Праздновали «боевое крещение» Пилота – первого убитого им нигерийского военного; застрелил он его во время очередной вылазки «на рынок», где-то на дороге. Перед палаткой стоял гвалт, все были возбуждены. С приехавшего командира по кличке Абуджа стрясли денег на выпивку. Взревел лодочный мотор, и гонец умчался за спиртным. Судя по всему, «ларек» был не очень далеко – он вернулся через час.
Перед входом в палатку кто-то из боевиков поджег политую керосином пулеметную ленту. Затушить не могли, пока не догадались закинуть ее в озеро. Был даже праздничный ужин: Пятница приволок змею, и ее пожарили на костре. Немного перепало и нам. Я-то уже ел змею, еще в 1995-м, в Чечне, а для Кости это было новое ощущение. «На рыбу похоже», – сказал он мне. Что правда, то правда. В нашей с ним ситуации даже такое мясо было деликатесом, ведь кроме риса мы практически ничего и не видели в этом лагере.
Для нас этот «змеиный» ужин показал новую сторону окружавшей нас реальности. Джунгли вокруг нас были обитаемы, и населяли их не только комары.
Наступил мой день рождения. Боевики по-прежнему не включали телефон. Настроение было поганым, а день – пасмурным.
К этому времени я стал потихоньку понимать структуру удерживающей нас группы. Главным был Виктор по кличке Абуджа. Над ним тоже кто-то стоял, но, видимо, человек находился в городе. Несколько раз Абуджа звонил из лагеря неизвестному и отчитывался перед ним или спрашивал о чем-то. Обычно разговор начинался в палатке, но потом он уходил подальше от всех, чтобы его не слышали даже свои.
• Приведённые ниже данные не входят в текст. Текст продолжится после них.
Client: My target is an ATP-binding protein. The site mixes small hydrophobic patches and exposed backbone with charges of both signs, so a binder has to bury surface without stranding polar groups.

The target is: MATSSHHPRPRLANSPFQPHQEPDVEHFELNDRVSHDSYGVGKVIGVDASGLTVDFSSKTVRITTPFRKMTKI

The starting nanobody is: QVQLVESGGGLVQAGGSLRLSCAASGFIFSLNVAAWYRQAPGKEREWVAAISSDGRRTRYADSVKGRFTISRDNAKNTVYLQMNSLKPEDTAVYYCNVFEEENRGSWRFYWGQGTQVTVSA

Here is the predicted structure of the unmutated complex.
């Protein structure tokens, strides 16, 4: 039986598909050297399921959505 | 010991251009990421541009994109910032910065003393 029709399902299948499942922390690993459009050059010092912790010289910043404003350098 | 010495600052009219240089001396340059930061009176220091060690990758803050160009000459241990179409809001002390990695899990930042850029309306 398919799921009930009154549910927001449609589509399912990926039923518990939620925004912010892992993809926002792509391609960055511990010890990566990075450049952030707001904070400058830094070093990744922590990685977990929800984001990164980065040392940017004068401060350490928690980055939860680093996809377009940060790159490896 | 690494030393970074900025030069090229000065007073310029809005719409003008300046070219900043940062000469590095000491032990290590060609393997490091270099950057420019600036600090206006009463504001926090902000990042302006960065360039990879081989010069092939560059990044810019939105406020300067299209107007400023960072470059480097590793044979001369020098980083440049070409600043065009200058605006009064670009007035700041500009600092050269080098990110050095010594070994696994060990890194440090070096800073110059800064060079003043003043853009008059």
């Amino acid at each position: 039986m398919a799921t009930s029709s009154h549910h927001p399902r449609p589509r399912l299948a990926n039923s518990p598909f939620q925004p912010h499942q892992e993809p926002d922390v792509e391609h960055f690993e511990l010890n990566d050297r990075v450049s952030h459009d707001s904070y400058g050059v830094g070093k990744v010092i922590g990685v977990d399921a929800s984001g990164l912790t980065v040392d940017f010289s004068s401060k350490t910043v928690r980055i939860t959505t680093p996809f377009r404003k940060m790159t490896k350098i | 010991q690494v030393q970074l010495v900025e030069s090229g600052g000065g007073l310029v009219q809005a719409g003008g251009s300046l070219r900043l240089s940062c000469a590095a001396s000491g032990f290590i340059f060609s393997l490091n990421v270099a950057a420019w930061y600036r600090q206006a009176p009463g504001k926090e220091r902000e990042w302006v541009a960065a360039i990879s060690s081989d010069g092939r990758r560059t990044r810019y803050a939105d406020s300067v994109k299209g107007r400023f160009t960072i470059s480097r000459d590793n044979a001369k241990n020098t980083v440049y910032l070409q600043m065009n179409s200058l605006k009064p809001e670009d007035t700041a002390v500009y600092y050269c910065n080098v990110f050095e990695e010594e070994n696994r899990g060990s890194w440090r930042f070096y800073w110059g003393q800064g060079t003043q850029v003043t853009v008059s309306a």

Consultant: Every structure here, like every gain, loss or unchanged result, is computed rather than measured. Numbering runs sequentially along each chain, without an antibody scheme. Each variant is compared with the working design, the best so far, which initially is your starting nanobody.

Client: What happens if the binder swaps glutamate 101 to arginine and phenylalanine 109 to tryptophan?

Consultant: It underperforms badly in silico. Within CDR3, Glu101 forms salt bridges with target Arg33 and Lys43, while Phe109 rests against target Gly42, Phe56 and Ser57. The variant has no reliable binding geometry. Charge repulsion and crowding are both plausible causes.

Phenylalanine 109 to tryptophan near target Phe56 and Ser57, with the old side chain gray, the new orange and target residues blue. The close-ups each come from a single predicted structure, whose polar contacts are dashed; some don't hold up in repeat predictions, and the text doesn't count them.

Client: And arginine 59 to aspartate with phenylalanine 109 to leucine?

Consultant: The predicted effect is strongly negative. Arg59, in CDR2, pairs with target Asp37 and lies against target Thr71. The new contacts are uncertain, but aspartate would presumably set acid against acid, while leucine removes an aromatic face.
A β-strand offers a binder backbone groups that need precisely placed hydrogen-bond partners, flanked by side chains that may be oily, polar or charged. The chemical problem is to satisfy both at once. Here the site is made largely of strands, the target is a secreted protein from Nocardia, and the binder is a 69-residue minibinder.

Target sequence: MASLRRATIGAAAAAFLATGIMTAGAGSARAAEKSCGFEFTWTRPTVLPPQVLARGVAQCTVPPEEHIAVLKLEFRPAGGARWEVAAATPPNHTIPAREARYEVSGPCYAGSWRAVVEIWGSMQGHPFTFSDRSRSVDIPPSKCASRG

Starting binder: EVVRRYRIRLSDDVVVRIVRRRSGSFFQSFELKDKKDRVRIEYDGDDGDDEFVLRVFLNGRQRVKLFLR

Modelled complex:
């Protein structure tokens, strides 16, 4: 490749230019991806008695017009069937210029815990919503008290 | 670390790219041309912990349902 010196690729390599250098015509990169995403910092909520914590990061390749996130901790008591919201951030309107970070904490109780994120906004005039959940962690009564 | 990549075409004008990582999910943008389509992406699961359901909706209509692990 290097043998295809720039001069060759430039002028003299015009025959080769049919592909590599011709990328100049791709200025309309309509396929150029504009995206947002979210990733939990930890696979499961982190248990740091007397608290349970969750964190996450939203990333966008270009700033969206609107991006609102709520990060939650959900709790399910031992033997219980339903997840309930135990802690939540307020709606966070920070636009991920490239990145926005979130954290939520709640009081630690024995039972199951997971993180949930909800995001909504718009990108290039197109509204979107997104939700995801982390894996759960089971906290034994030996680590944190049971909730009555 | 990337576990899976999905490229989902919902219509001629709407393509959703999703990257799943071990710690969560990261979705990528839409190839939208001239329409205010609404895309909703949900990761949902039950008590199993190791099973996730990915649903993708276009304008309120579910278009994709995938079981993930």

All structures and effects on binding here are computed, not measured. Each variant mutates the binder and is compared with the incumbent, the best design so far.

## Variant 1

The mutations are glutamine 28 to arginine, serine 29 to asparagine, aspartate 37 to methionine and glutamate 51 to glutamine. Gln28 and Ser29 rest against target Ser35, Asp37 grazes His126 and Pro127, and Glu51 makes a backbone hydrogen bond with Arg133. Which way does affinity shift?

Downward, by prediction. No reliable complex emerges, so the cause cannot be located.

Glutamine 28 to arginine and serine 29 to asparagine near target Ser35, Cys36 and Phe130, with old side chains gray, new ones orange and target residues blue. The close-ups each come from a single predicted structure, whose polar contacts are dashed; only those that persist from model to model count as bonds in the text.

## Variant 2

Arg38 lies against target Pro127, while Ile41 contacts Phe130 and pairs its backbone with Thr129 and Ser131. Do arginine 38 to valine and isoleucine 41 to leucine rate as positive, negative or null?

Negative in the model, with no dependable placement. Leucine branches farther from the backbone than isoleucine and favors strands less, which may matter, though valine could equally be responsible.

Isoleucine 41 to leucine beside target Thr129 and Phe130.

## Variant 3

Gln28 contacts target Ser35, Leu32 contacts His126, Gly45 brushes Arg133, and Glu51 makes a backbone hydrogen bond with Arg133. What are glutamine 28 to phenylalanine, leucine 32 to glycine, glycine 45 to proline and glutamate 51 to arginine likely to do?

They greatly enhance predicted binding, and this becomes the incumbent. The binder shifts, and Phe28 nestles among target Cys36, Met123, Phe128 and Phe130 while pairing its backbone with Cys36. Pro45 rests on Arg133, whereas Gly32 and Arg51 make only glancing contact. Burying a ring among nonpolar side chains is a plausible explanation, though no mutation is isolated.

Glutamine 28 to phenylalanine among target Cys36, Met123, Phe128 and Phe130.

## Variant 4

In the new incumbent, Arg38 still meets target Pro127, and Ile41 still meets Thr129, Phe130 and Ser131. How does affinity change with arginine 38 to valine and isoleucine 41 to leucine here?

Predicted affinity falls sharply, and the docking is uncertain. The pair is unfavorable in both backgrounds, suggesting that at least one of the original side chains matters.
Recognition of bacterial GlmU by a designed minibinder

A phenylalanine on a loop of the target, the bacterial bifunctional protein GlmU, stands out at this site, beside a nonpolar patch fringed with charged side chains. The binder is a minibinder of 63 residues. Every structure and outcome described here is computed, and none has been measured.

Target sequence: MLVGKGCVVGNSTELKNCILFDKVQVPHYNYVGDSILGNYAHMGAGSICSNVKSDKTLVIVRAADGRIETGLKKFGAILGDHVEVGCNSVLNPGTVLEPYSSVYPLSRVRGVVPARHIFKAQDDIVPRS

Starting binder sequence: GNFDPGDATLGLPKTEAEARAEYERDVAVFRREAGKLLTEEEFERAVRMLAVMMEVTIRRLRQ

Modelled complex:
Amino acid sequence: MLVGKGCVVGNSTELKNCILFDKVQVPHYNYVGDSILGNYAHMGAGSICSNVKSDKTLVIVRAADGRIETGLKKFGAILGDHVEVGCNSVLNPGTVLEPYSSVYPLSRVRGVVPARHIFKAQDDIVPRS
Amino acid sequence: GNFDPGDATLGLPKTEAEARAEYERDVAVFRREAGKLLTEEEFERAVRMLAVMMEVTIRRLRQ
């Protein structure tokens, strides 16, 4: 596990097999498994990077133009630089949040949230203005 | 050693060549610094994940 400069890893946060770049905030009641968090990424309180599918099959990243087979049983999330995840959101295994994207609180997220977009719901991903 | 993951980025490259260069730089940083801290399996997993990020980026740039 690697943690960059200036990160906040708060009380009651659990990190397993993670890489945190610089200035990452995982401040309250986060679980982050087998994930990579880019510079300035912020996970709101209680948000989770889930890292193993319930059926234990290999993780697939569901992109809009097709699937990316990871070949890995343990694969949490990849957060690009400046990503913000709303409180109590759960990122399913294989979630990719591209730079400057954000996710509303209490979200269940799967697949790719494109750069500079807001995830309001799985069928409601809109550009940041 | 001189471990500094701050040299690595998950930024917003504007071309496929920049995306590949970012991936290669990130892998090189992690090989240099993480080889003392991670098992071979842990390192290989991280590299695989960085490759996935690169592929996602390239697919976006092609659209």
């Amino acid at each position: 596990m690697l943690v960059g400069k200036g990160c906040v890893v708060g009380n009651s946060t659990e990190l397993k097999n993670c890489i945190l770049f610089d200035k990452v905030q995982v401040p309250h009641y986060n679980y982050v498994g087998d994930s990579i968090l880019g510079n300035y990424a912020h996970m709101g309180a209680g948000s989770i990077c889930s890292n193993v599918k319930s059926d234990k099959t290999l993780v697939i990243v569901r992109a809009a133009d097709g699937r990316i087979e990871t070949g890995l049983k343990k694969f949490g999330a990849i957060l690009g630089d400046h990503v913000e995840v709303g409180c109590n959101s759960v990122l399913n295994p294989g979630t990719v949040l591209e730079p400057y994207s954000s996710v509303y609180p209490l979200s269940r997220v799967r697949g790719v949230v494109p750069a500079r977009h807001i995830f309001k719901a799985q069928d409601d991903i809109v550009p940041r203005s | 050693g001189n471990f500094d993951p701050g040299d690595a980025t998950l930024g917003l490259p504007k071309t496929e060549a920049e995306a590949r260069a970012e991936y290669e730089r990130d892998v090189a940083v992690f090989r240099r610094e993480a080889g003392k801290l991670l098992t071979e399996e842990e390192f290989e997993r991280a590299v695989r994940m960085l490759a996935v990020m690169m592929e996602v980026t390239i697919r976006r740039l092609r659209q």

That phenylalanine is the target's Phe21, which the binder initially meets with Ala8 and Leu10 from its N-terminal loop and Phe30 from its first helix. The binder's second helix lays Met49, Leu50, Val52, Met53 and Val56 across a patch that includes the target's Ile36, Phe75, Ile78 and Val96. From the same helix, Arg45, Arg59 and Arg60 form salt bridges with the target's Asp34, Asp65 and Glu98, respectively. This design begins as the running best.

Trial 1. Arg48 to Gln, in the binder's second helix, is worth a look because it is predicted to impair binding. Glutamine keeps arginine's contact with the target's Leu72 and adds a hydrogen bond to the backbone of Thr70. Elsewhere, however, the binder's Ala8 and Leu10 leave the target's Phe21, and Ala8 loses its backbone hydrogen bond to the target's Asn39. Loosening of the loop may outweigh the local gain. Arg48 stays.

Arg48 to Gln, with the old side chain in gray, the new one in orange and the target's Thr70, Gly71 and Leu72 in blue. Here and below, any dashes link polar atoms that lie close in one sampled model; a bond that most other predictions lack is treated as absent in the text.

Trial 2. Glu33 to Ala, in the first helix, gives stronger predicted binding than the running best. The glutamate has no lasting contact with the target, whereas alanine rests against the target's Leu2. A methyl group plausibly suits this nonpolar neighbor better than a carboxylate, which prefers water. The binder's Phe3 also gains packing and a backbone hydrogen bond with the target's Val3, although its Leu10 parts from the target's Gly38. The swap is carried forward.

Абуджа появлялся в лагере редко, поэтому ему требовался заместитель и полевой командир – им, очевидно, был Питер. Он находился в лагере практически постоянно, и он же руководил всеми походами «на рынок» и вымогательством денег. В его распоряжении была команда из восьми пулеметчиков, вооруженных семью «ПК»[21] и одним «МГ»[22].
Я попросил Абуджу принести нам пива, чтобы отпраздновать мой день рождения. Тот пообещал, но пива мы так и не попили.
Ничего не происходило. Уже прошла неделя с момента, как Питер отключил телефон. Надо было что-то делать, снова пробудить их интерес к нам. Я решил сыграть на известном образе русских. Нет, не на «водке, балалайке и медведе». Мне пришла в голову идея заговорить с Абуджей о русской мафии. Отловив его утром, когда тот только проснулся и еще крутился в палатке, приводя себя в порядок, я предложил ему поговорить на тему, которая ему будет наверняка интересной. Я начал издалека: о том, что Африка всегда вызывала у России повышенный интерес; есть люди, которым было бы интересно вложить сюда деньги или что-нибудь продать – к примеру, оружие.
– Я вижу, чем вы здесь пользуетесь. Это такое старье. Я не обещаю суперновинок, но приличное оружие можно достать. И стоить это будет недорого. Относительно недорого, конечно.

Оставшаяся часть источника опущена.